Return all the lines below in which the string "hold" appears.

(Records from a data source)
-------

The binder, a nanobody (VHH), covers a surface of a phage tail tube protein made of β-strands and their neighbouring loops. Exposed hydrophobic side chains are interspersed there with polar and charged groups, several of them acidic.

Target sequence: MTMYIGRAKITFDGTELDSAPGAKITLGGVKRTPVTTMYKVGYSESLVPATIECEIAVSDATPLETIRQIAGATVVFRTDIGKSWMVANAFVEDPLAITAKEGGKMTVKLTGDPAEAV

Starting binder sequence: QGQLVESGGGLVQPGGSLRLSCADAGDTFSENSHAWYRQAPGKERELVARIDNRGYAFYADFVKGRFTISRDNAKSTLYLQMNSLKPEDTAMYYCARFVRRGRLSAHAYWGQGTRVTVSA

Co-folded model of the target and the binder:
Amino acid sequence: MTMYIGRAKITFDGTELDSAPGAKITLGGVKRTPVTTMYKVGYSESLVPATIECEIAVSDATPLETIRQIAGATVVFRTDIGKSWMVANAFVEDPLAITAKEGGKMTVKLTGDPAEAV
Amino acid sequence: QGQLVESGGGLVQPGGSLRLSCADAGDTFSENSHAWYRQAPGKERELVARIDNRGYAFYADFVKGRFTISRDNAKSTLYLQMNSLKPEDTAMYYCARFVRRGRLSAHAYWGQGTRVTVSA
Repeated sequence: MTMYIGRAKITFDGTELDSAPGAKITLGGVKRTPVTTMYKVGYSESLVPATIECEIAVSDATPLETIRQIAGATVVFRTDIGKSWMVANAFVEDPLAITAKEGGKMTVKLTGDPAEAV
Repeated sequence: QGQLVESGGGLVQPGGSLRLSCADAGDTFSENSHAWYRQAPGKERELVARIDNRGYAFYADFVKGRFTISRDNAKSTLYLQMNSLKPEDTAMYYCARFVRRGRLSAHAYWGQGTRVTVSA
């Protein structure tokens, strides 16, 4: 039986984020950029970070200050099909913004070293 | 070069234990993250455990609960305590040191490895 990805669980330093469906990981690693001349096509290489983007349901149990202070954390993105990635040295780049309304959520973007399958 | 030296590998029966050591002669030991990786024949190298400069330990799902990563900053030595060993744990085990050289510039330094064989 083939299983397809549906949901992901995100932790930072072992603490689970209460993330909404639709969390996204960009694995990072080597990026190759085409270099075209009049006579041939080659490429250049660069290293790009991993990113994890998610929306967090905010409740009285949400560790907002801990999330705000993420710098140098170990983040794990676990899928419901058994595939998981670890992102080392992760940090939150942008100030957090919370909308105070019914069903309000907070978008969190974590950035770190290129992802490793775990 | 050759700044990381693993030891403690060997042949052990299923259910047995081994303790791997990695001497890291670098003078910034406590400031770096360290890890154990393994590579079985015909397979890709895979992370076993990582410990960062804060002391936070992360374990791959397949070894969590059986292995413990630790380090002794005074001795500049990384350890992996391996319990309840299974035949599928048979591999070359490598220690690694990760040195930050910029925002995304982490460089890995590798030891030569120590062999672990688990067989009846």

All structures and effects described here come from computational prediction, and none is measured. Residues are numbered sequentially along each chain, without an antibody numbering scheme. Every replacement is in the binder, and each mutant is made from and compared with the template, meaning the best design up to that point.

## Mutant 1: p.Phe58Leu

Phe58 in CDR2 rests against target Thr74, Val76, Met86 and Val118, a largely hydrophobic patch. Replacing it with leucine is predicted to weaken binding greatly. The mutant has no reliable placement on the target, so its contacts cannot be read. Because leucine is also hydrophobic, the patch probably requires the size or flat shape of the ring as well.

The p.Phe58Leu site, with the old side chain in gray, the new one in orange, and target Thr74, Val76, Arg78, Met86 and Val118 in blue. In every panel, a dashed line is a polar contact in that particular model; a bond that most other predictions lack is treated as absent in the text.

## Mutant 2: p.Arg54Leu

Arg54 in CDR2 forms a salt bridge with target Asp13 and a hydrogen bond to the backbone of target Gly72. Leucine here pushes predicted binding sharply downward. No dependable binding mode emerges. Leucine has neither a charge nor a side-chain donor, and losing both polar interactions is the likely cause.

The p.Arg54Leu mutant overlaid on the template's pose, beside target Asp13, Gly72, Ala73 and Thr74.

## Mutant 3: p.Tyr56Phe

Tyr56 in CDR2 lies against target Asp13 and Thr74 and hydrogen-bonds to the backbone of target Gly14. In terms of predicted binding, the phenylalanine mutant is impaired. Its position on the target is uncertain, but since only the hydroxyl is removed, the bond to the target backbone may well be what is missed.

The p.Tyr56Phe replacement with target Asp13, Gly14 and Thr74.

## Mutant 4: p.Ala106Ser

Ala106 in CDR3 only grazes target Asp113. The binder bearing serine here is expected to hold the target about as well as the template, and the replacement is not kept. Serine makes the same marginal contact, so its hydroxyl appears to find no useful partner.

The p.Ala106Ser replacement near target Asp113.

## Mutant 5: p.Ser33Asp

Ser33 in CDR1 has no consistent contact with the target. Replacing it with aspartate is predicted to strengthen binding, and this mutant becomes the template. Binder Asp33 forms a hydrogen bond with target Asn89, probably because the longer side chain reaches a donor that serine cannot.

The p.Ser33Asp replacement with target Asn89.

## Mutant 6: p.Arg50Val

-------

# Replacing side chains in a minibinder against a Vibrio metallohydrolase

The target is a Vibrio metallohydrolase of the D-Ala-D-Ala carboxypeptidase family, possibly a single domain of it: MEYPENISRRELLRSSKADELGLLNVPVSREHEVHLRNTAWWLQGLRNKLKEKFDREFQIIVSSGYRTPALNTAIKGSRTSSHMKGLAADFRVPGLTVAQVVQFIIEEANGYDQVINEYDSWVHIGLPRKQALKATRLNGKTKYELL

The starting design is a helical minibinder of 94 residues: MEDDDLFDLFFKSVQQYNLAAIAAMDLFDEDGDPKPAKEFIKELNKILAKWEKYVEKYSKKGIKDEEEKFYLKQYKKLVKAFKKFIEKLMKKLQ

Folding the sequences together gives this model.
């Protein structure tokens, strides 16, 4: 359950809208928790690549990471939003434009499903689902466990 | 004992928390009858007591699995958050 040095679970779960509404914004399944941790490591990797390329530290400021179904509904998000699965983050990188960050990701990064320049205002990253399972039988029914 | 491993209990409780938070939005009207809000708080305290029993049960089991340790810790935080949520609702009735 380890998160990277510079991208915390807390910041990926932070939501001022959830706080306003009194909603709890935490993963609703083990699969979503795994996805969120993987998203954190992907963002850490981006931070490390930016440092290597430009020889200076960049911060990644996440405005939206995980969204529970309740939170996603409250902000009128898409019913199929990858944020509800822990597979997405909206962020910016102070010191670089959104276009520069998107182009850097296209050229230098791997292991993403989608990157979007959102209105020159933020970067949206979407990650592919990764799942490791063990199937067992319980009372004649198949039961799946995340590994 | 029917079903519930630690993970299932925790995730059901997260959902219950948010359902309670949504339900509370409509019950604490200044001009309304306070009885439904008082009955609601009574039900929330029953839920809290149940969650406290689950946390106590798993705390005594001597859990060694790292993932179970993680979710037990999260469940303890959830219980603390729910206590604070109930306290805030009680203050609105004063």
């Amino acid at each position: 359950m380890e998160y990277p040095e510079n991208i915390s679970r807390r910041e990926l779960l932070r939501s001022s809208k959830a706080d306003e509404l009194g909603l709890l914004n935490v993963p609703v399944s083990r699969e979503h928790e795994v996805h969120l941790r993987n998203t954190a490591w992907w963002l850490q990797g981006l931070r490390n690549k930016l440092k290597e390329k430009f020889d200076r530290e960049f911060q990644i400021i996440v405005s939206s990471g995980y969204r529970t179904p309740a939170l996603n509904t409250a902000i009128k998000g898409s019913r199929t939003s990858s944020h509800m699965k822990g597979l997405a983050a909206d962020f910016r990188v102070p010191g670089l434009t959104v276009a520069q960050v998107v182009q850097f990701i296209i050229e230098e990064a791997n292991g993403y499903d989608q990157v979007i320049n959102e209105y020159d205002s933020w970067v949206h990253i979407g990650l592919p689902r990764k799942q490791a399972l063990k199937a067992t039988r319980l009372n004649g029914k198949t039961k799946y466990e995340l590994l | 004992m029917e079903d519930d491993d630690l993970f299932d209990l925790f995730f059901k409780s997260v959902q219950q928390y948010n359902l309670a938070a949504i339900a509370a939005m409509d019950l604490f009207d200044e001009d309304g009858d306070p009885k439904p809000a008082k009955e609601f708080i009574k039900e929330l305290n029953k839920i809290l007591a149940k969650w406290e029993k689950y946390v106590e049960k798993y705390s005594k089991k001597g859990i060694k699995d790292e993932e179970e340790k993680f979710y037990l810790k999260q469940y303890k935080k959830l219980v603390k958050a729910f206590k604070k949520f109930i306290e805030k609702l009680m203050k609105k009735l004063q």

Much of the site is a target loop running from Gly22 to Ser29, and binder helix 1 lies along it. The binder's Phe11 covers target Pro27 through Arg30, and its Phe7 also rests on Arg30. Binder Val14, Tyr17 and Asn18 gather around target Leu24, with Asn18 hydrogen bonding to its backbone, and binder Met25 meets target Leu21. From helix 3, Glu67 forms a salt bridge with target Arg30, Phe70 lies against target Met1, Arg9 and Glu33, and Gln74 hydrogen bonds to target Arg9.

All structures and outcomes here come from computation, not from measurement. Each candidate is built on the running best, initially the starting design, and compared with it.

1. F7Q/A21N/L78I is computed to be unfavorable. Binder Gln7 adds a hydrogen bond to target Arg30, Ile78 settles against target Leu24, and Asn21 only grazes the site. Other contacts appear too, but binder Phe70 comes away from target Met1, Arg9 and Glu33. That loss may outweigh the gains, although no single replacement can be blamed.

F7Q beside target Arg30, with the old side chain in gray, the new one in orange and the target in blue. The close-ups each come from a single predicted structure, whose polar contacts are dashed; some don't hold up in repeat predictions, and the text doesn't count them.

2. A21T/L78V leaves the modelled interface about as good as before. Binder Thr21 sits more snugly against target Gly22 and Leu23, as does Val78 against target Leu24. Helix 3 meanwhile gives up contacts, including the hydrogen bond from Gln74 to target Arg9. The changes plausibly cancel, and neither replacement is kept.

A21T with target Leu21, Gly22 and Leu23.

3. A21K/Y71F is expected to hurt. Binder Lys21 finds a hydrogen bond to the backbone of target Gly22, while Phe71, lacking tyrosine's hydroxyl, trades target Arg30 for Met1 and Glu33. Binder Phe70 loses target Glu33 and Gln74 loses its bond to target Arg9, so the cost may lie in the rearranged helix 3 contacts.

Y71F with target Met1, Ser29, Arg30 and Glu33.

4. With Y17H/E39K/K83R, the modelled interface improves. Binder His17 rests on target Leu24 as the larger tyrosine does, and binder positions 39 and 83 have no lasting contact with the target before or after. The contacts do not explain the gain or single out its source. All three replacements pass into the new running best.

-------

§ **Output**:
Ala106 in CDR3 only grazes target Asp113. The binder bearing serine here is expected to hold the target about as well as the template, and the replacement is not kept. Serine makes the same marginal contact, so its hydroxyl appears to find no useful partner.
F7Q beside target Arg30, with the old side chain in gray, the new one in orange and the target in blue. The close-ups each come from a single predicted structure, whose polar contacts are dashed; some don't hold up in repeat predictions, and the text doesn't count them.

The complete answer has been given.